Van’da yüzlerce insanın ölümüne, binin üzerinde kişinin yaralanmasına neden olan deprem, Türkiye’deki önemli bir eksiği...

Van’da yüzlerce insanın ölümüne, binin üzerinde kişinin yaralanmasına neden olan deprem, Türkiye’deki önemli bir eksiği yeniden gündeme getirdi. Türkiye Coğrafi Bilgi Sistemleri (CBS)’nin alt bileşenlerinden Afet Bilgi Sistemi’ne sahip olsaydı depremden 5-10 dakika sonra Van’da deprem sonrası tablo net olarak bilinecekti. Uzmanlar, Türkiye’nin 1999 Marmara Depremi’nden bu yana tartıştığı bu eksiklik giderilmiş olsaydı, Van’da deprem sonrası yaşanan kaos ve karmaşanın, koordinasyonsuzluğun oluşmayacağını savundu.
Türk Mühendis ve Mimar Odaları Birliği (TMMOB) Harita ve Kadastro Mühendisleri Odası tarafından üçüncü kez düzenlenen Coğrafi Bilgi Sistemleri Kongresi Antalya’da başladı. Türkiye’nin dört bir yanından kongreye katılan mimar, mühendis ve bilim adamları, 4 gün boyunca CBS konusunda yapılması ve atılması gereken adımları tartışacak.
Gelişmiş ülkelerde ve Avrupa’da 1950’lerden bu yana kullanılan CBS’nin eksikliğinin 7.2 büyüklüğündeki Van depremiyle bir kez daha kendini gösterdiğini belirten Harita ve Kadastro Mühendisleri Odası Genel Başkanı Ali Fahri Özten, Türkiye’de 1980’lerden sonra konuşulmaya başlanan CBS’nin hala istenilen düzeyde olmadığını söyledi. CBS’nin alt birimi olan Afet Bilgi Sistemi’nin, Van depremi sebebiyle, bugün en çok konuşulan konuların başında geldiğini ifade eden Özten, “Afet bilgi sistemlerinin muhakkak kurulması gerekiyor.” dedi.
Türkiye’de bu sistem kurulmuş olsaydı depremin 5-10 dakika sonrasında en doğru bilgileri almanın mümkün olacağını, yardımların ve organizasyonun o veriler ışığında şekillendirilebileceğini kaydeden Özten, “Van’da başarısız bir sınav verdik. Van’da afet öncesi ve sonrası yaşanan bir kaos olduğunu görüyoruz.” diye konuştu.

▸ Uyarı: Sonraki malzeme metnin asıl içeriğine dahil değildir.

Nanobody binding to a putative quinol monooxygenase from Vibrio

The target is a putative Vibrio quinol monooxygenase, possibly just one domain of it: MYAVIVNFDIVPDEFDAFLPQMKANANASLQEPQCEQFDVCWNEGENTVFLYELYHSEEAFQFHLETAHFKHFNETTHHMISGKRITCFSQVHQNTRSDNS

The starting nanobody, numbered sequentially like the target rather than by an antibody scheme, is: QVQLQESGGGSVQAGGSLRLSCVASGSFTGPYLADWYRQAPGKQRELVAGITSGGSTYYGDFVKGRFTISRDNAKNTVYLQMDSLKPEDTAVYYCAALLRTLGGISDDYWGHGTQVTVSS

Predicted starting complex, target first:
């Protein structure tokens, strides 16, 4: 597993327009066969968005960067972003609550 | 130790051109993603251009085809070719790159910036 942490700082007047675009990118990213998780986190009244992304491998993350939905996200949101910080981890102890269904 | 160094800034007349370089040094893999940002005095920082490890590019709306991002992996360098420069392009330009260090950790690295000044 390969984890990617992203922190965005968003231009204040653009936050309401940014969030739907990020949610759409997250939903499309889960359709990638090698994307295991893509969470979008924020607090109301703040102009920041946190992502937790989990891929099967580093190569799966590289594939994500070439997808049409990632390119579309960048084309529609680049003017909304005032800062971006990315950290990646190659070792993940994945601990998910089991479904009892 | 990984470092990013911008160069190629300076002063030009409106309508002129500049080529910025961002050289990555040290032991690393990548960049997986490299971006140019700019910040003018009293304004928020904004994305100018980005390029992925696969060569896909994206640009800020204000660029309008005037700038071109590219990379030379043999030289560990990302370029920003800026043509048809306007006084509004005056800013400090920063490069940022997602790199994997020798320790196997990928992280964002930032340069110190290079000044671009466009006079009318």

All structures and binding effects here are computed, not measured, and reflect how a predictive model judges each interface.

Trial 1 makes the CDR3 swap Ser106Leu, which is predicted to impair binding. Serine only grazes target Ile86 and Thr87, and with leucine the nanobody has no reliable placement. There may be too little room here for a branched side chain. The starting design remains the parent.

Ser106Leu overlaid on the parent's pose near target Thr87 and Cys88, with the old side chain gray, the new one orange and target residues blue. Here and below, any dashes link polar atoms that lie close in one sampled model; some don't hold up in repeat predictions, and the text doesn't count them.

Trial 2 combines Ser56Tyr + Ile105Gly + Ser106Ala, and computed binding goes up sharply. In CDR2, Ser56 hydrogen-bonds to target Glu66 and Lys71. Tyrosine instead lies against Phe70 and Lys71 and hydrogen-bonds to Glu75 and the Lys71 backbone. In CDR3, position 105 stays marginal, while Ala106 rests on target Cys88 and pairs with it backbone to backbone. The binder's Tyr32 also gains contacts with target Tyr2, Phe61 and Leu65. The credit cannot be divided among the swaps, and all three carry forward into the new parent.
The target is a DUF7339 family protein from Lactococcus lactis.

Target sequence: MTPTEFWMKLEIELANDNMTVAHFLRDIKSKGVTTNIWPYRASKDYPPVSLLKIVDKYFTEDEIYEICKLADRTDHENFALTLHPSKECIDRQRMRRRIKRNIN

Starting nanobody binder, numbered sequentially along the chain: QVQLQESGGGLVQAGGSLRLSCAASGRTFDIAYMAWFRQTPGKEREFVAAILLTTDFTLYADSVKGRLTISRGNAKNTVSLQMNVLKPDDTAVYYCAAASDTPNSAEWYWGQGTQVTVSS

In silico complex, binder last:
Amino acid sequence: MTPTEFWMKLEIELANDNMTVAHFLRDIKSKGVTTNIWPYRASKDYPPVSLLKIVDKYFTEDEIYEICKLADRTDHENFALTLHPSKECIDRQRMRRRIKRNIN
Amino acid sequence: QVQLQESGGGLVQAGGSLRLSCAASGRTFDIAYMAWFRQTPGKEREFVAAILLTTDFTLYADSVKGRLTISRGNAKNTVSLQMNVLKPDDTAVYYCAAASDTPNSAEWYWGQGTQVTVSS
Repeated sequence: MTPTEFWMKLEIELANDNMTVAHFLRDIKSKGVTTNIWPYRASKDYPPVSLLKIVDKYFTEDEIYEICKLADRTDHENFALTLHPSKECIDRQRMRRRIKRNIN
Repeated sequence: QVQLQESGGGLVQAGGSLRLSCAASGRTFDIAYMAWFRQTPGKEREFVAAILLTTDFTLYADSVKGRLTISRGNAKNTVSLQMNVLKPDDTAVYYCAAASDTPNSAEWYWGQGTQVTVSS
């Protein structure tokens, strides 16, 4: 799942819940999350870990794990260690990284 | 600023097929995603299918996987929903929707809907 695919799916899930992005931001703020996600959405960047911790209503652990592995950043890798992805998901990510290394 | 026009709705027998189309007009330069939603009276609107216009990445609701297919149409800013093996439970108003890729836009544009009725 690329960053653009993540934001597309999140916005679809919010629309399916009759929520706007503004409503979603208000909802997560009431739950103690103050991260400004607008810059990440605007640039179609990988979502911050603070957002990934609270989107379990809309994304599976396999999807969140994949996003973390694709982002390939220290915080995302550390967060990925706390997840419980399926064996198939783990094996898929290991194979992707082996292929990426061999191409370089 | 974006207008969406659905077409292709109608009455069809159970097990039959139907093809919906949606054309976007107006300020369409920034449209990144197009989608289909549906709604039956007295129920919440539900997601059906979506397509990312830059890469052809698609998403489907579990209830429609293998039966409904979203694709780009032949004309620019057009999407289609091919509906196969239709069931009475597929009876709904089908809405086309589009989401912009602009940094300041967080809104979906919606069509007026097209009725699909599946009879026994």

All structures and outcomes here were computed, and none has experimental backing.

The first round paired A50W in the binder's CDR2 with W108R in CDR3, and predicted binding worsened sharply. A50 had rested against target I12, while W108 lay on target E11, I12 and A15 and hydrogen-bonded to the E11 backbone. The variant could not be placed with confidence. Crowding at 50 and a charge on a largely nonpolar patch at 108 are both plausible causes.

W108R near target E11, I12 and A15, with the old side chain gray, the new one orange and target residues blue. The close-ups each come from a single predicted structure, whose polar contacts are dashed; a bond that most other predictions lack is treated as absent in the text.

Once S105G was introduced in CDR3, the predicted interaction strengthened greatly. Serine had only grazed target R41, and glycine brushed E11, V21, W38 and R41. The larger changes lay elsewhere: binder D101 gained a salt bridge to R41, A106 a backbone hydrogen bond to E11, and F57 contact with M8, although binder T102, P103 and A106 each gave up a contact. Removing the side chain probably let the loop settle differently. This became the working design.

Yüzyılın depremi olarak kabul gören 1999 Marmara Depremi’nde konuşulanların bugün hala tartışılır olmasının üzüntü verici olduğuna değinen Özten, “Türkiye bir deprem ülkesidir. Deprem Bölgeleri Haritası’na göre; Türkiye’nin yüzde 92’si deprem bölgesi içinde yer almaktadır. Nüfusumuzun yüzde 95’i deprem tehlikesi altında yaşamaktadır. Büyük sanayi merkezlerinin yüzde 98’i ve barajlarımızın yüzde 93’ü deprem bölgesinde bulunmaktadır. Nüfusumuzun yüzde 44’ü birinci derece deprem bölgesinde yaşamaktadır.” şeklinde konuştu. Türkiye’de 20 milyon civarında yapı bulunmasına karşın, Türkiye İstatistik Kurumu verilerine göre bunların 14,8 milyonunun kaçak olduğuna değinen Özten, bu yapıların yüzde 40’nın projesiz, yüzde 67’sinin ise projeye uygun yapılmamış ve iskansız olduğu bilgisini paylaştı.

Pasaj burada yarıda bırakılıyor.